§ **Task directions**
Look for the word "salt" in the entries and copy each line where it appears.

*** Opening of Information given ***

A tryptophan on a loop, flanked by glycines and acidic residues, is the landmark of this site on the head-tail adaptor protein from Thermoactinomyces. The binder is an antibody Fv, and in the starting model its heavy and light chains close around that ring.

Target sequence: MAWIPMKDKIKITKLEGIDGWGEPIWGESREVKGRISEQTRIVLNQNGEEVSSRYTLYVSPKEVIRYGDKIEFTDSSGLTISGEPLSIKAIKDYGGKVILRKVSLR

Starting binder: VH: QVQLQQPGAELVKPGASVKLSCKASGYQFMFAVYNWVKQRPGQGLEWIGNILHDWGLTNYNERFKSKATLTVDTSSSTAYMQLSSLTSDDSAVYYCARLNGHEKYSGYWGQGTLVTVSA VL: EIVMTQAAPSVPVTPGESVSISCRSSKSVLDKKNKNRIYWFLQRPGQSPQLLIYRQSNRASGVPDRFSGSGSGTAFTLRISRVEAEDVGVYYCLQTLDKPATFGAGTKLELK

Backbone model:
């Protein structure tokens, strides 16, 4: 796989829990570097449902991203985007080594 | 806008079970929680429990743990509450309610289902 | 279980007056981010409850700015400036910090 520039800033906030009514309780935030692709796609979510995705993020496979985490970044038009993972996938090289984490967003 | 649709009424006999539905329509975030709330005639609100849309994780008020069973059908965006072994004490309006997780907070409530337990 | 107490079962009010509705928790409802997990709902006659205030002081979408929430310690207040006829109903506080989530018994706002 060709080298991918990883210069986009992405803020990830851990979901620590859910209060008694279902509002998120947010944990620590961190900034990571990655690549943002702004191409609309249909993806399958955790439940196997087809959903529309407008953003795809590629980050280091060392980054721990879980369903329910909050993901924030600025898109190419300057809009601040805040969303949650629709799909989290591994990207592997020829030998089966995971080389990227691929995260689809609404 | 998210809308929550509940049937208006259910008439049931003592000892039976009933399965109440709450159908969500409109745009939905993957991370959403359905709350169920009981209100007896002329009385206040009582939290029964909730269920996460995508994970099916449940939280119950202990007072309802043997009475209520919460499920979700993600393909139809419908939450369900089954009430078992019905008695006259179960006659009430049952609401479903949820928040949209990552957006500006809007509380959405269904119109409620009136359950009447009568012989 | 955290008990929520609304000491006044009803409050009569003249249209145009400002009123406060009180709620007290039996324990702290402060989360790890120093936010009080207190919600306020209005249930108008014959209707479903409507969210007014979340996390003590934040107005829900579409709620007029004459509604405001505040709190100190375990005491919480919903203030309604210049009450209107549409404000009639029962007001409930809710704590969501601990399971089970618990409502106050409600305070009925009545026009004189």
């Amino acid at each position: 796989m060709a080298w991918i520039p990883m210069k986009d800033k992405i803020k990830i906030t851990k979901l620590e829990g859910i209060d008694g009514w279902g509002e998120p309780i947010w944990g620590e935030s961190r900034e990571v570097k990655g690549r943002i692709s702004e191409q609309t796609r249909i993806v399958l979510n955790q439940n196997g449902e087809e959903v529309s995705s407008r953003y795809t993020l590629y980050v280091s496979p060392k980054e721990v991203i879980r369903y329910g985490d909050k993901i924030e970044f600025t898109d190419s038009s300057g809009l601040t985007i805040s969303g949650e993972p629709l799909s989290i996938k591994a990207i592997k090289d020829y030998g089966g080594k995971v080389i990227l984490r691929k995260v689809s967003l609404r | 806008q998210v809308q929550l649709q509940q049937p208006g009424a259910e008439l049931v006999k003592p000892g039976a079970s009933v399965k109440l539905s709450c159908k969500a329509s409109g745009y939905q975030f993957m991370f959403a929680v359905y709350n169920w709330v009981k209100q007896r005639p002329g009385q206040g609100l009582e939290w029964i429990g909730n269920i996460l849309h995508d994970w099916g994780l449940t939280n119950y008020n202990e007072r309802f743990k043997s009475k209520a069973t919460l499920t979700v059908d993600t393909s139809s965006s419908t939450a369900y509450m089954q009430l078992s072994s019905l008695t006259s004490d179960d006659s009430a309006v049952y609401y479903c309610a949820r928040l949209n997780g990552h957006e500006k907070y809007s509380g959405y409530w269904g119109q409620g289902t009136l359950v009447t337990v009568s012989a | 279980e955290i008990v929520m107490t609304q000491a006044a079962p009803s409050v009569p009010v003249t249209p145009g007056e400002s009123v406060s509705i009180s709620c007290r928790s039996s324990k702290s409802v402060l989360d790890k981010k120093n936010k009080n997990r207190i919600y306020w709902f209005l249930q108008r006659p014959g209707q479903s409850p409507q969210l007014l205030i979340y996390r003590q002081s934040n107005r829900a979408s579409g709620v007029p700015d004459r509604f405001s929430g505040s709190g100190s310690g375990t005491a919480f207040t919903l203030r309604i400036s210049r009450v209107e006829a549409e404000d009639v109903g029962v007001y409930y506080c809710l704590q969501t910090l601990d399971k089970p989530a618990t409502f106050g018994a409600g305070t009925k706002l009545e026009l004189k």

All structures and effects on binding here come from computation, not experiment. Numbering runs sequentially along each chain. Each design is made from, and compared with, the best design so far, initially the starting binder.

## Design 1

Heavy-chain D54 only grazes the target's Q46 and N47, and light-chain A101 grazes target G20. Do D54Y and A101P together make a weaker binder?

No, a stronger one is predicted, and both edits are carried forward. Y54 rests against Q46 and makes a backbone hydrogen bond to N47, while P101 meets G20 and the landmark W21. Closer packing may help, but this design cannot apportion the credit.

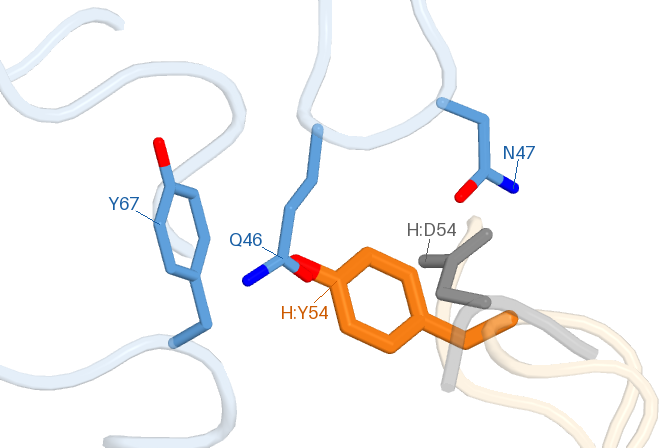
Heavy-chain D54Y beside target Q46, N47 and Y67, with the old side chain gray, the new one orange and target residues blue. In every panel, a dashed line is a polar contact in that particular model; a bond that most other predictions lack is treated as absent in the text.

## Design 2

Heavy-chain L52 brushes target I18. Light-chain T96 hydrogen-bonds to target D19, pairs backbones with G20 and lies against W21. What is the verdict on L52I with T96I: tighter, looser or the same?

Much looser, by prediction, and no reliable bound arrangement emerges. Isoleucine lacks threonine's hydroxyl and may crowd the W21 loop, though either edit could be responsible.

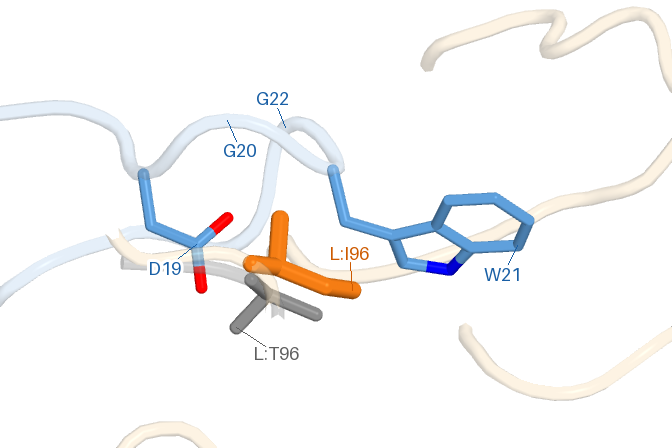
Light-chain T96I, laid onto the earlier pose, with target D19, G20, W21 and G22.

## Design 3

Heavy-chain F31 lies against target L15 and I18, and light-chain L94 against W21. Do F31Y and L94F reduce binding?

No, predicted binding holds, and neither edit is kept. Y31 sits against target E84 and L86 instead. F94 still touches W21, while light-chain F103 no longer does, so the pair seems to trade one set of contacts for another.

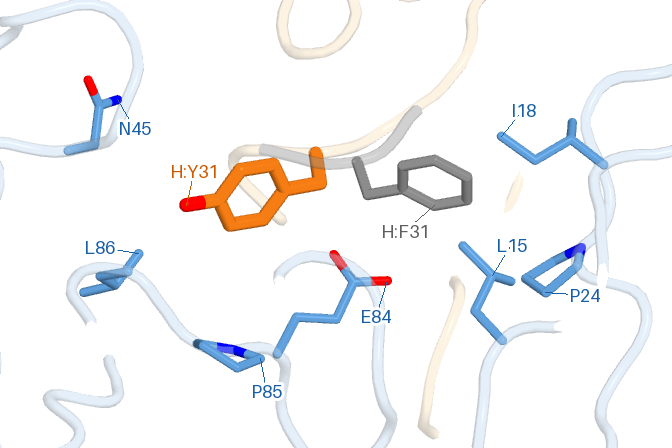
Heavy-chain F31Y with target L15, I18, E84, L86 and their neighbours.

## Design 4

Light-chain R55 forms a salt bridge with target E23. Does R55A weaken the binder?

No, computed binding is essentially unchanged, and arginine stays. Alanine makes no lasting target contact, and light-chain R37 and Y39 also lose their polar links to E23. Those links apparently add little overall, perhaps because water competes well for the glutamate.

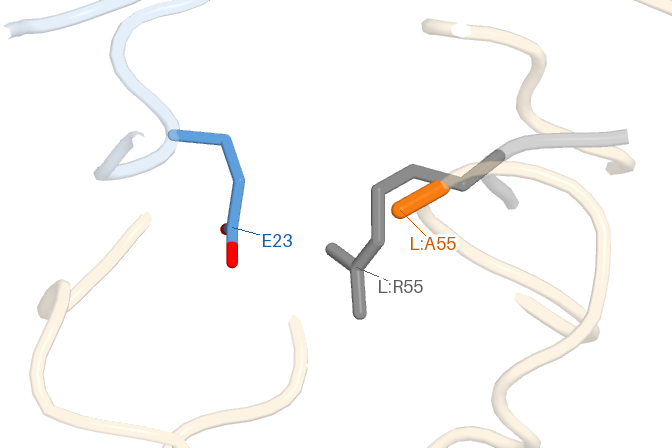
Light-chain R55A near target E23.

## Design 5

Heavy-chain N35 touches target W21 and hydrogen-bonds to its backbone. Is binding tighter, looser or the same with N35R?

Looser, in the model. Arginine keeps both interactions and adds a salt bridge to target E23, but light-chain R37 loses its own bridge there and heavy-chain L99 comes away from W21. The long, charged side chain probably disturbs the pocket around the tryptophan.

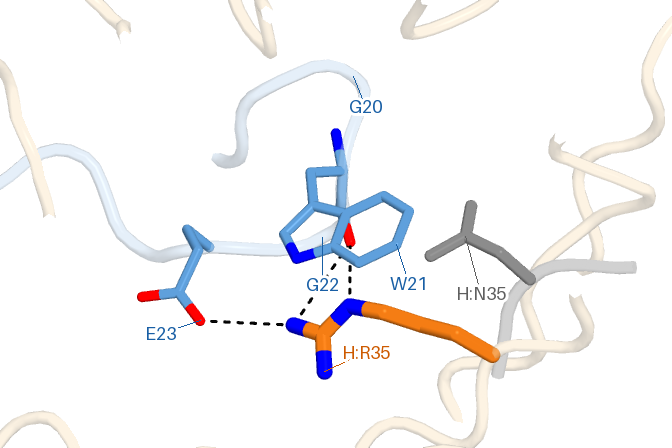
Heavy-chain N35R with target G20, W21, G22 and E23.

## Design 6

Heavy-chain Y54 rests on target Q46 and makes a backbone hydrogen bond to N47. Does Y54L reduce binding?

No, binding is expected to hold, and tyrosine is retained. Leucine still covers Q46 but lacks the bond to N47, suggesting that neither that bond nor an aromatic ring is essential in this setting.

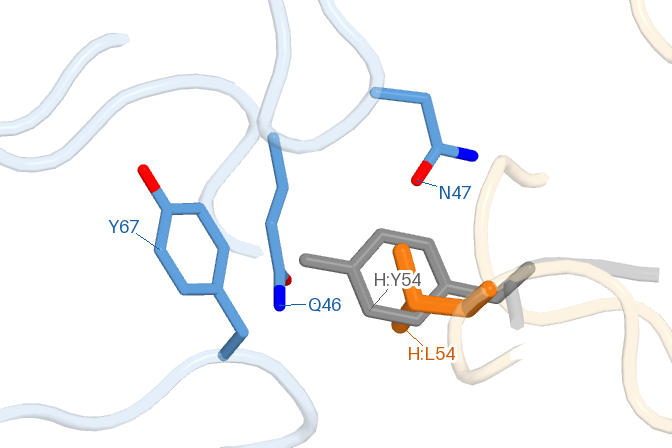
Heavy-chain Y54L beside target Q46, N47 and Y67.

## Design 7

*** Close of Information given ***

§ **Result**
Light-chain R55 forms a salt bridge with target E23. Does R55A weaken the binder?
Looser, in the model. Arginine keeps both interactions and adds a salt bridge to target E23, but light-chain R37 loses its own bridge there and heavy-chain L99 comes away from W21. The long, charged side chain probably disturbs the pocket around the tryptophan.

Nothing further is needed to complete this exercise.